Long-term FedEx holders have been well-rewarded. The stock traded in a range in 1980 with the midpoint around $5.50/share. Since its dividend yield has been near zero all this time, I compared the total return from FedEx since election day 1980 to that of a zero-coupon Treasury with today's maturity date, about 29 1/2 years.
At that time, Treasuries of that maturity yielded 12.5%. would have given about double the total return of FedEx stock, with lower volatility and less need to follow corporate events.
And FedEx has been one of the big winners over the past several decades.
Kind of makes one think.
Another big winner that by now yields over 1% dividend rate is Teva. It was announced today that Teva is acquiring a German-based generic drugs firm, Ratiopharm, in a competition with Pfizer among other bidders.

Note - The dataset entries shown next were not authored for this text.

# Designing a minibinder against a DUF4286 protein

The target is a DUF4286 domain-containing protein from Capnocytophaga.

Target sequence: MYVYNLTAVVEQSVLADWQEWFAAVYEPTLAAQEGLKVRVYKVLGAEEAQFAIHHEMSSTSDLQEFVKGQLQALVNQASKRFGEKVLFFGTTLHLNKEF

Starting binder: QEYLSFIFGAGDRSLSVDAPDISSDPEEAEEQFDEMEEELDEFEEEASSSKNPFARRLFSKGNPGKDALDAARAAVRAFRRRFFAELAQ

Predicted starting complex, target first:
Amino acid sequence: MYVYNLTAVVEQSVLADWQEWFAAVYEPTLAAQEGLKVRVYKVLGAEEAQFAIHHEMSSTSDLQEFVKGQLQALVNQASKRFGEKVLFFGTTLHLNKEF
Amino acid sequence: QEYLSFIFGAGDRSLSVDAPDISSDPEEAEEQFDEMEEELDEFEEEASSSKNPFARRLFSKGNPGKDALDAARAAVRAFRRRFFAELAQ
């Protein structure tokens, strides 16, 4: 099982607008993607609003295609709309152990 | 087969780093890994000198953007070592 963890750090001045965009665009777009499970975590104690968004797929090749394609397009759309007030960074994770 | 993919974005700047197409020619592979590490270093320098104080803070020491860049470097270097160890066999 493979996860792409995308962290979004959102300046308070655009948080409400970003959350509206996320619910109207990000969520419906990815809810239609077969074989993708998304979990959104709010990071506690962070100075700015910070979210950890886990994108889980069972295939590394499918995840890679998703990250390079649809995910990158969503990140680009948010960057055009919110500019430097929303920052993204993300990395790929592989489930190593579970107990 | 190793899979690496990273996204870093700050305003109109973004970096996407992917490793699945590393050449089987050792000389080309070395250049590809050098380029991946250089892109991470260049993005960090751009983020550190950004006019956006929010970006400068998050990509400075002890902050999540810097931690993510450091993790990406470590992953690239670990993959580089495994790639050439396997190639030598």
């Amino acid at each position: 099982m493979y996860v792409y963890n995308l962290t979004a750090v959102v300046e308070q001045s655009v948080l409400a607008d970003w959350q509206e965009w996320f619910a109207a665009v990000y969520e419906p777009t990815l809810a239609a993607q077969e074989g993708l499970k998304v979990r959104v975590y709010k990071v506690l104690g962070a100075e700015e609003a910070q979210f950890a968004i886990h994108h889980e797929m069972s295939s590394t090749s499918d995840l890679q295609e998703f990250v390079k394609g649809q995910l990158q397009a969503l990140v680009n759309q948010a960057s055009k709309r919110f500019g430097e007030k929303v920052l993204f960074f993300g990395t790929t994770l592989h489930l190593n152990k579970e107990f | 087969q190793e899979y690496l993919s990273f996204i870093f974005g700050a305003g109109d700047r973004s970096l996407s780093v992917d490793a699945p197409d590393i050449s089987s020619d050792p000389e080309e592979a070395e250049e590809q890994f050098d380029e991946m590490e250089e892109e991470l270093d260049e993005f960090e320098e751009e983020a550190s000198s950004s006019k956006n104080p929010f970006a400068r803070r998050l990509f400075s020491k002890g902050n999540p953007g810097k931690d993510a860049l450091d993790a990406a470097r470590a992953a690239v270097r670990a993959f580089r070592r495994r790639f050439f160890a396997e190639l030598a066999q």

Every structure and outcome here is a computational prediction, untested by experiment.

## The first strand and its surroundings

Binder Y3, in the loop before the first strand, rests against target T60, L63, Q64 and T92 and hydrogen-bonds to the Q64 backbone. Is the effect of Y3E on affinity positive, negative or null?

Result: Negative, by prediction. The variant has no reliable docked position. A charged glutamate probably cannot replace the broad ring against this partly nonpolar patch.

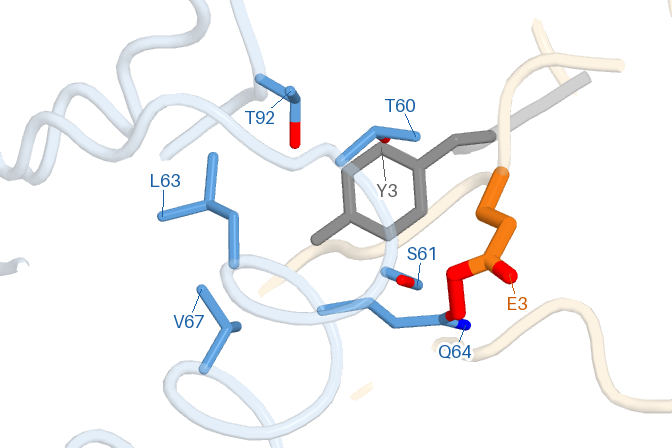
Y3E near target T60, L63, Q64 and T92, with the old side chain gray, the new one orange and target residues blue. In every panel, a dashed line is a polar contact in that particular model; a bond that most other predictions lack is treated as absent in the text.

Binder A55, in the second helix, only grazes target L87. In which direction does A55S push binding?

Teva is a roll-up. It keeps acquiring large generic firms at premium valuations. It has $2.5 B in tangible net worth against a market cap of $53 B. It is getting too big to acquire. Its stock has gone up for decades. Its market cap to tangible net worth ratio is more than double Merck's. Its dividend yield is one-quarter of Merck's off an estimated P/E on 2011 earnings that is higher than Merck's. It has much less proprietary technology than the brand companies.

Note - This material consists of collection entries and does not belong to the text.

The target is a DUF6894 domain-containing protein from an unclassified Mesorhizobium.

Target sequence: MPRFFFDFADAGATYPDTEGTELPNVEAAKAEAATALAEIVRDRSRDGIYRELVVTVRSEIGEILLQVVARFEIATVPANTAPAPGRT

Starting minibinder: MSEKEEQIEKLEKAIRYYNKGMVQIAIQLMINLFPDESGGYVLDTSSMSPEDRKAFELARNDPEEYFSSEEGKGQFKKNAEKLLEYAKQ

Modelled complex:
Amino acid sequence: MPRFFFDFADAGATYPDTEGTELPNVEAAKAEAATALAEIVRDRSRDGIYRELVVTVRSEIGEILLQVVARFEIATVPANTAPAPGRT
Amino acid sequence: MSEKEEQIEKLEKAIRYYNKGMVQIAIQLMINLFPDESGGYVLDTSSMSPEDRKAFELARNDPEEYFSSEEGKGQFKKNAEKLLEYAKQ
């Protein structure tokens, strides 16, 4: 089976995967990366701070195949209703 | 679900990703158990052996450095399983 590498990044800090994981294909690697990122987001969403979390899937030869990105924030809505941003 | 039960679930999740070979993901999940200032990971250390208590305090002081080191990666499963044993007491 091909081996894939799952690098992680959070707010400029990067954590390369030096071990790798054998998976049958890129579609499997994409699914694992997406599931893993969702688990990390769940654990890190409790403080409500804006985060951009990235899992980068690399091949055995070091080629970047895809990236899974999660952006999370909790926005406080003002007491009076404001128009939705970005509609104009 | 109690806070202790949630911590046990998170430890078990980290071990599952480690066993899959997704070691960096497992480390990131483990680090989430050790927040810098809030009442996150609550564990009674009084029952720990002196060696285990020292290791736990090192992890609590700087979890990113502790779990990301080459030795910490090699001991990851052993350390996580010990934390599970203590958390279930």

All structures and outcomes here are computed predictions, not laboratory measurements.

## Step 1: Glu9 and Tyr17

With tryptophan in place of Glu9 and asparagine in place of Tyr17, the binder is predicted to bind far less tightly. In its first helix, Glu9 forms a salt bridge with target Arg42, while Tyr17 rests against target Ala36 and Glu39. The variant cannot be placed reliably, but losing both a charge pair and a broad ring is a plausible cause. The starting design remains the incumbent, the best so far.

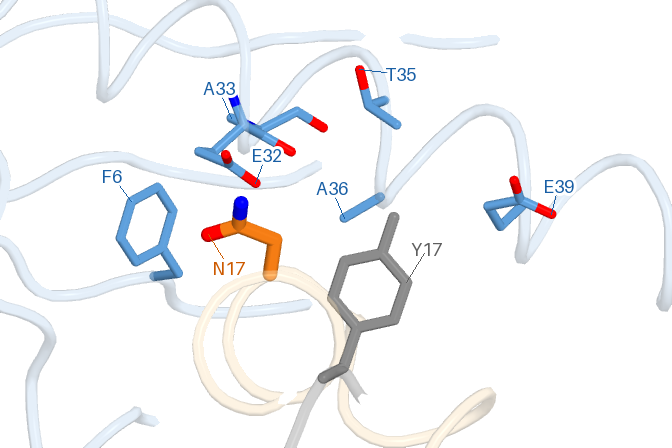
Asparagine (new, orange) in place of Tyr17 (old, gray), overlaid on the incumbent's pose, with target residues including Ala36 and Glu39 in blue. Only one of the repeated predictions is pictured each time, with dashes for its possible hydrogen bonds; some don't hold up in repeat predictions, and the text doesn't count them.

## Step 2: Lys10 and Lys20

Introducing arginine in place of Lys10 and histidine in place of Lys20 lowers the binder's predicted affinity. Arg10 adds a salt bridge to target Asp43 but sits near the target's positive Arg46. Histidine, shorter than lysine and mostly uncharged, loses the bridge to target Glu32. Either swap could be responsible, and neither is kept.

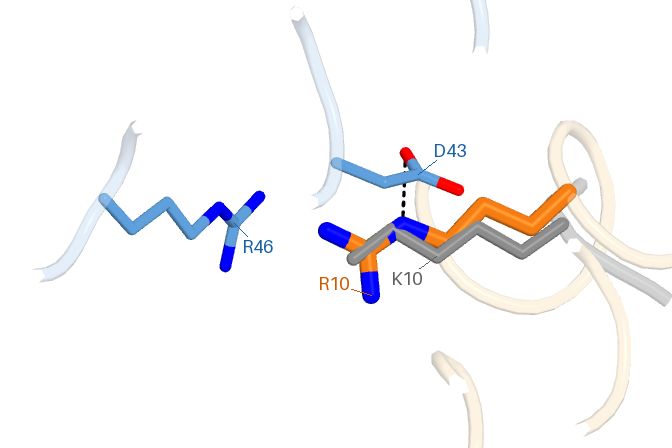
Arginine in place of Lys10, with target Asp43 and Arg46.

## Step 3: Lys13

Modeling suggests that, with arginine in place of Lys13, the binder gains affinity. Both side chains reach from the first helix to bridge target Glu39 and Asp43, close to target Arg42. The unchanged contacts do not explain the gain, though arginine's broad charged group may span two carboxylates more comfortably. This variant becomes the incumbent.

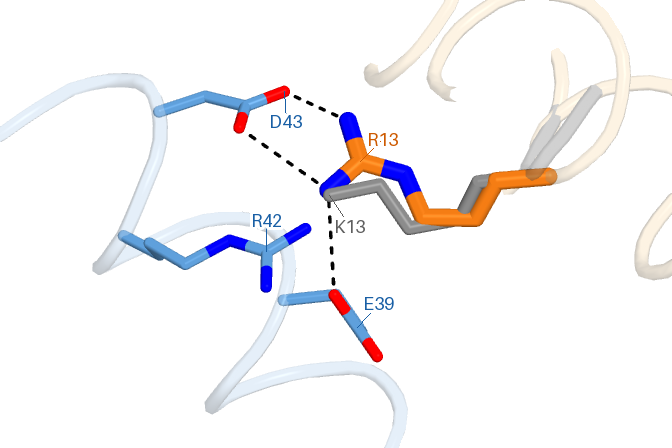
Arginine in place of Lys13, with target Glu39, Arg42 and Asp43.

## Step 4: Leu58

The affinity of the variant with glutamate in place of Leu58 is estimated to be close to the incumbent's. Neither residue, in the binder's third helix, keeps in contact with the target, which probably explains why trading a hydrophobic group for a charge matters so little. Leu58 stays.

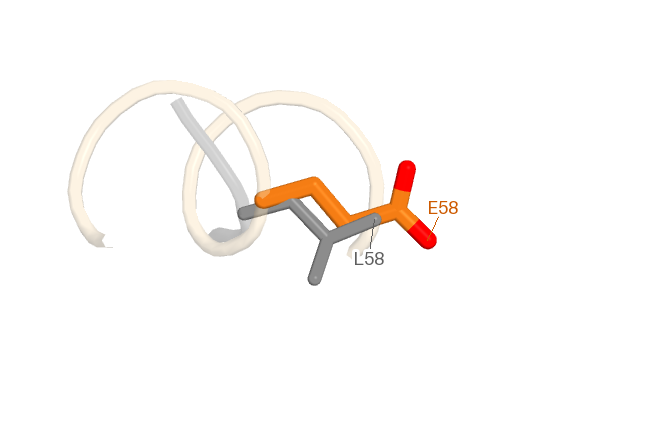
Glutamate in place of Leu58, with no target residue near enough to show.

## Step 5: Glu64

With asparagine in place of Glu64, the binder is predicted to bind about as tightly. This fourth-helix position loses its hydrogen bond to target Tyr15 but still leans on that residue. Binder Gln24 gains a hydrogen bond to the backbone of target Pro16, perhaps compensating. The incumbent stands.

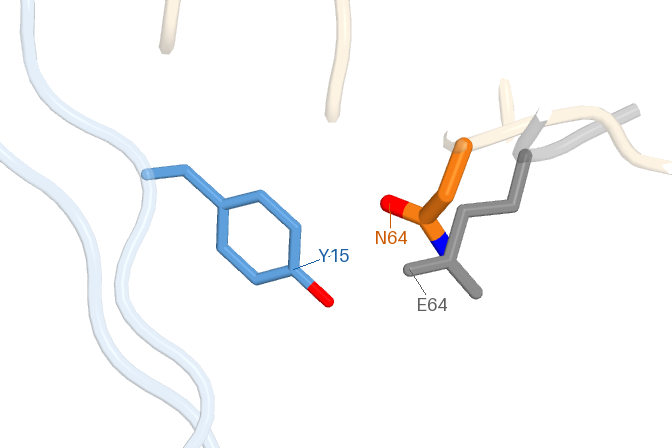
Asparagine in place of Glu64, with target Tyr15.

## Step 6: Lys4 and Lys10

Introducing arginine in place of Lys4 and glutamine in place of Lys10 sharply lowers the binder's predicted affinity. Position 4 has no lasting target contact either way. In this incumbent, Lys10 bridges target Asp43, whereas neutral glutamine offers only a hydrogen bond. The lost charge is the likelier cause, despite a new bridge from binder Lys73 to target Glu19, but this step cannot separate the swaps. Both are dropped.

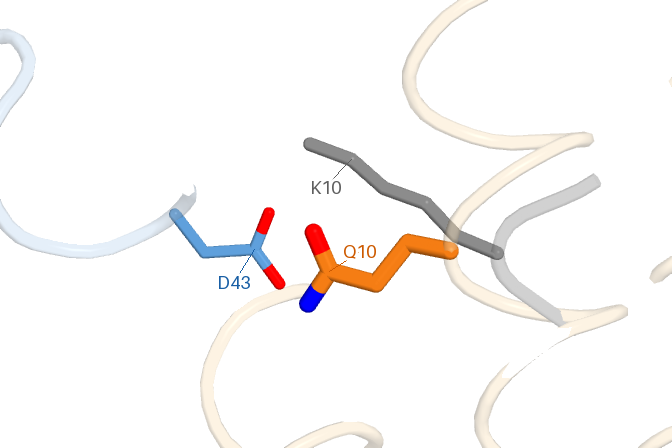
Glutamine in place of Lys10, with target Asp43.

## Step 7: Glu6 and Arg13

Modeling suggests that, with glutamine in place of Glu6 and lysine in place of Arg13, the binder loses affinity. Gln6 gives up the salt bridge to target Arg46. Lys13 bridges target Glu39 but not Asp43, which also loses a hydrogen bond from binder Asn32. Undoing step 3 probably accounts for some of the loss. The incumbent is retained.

It may well be that one of these days, the generic drugs industry will have a major price war. Or, Teva will let its costs get out of control. Or something. I am not loving the risk-reward longer-term for Teva anymore. In the same space, Watson Pharmaceuticals is the one stock I own. Even though there's no dividend, the chart is quite promising and there are numerous potential buyers for this company that now has a global footprint.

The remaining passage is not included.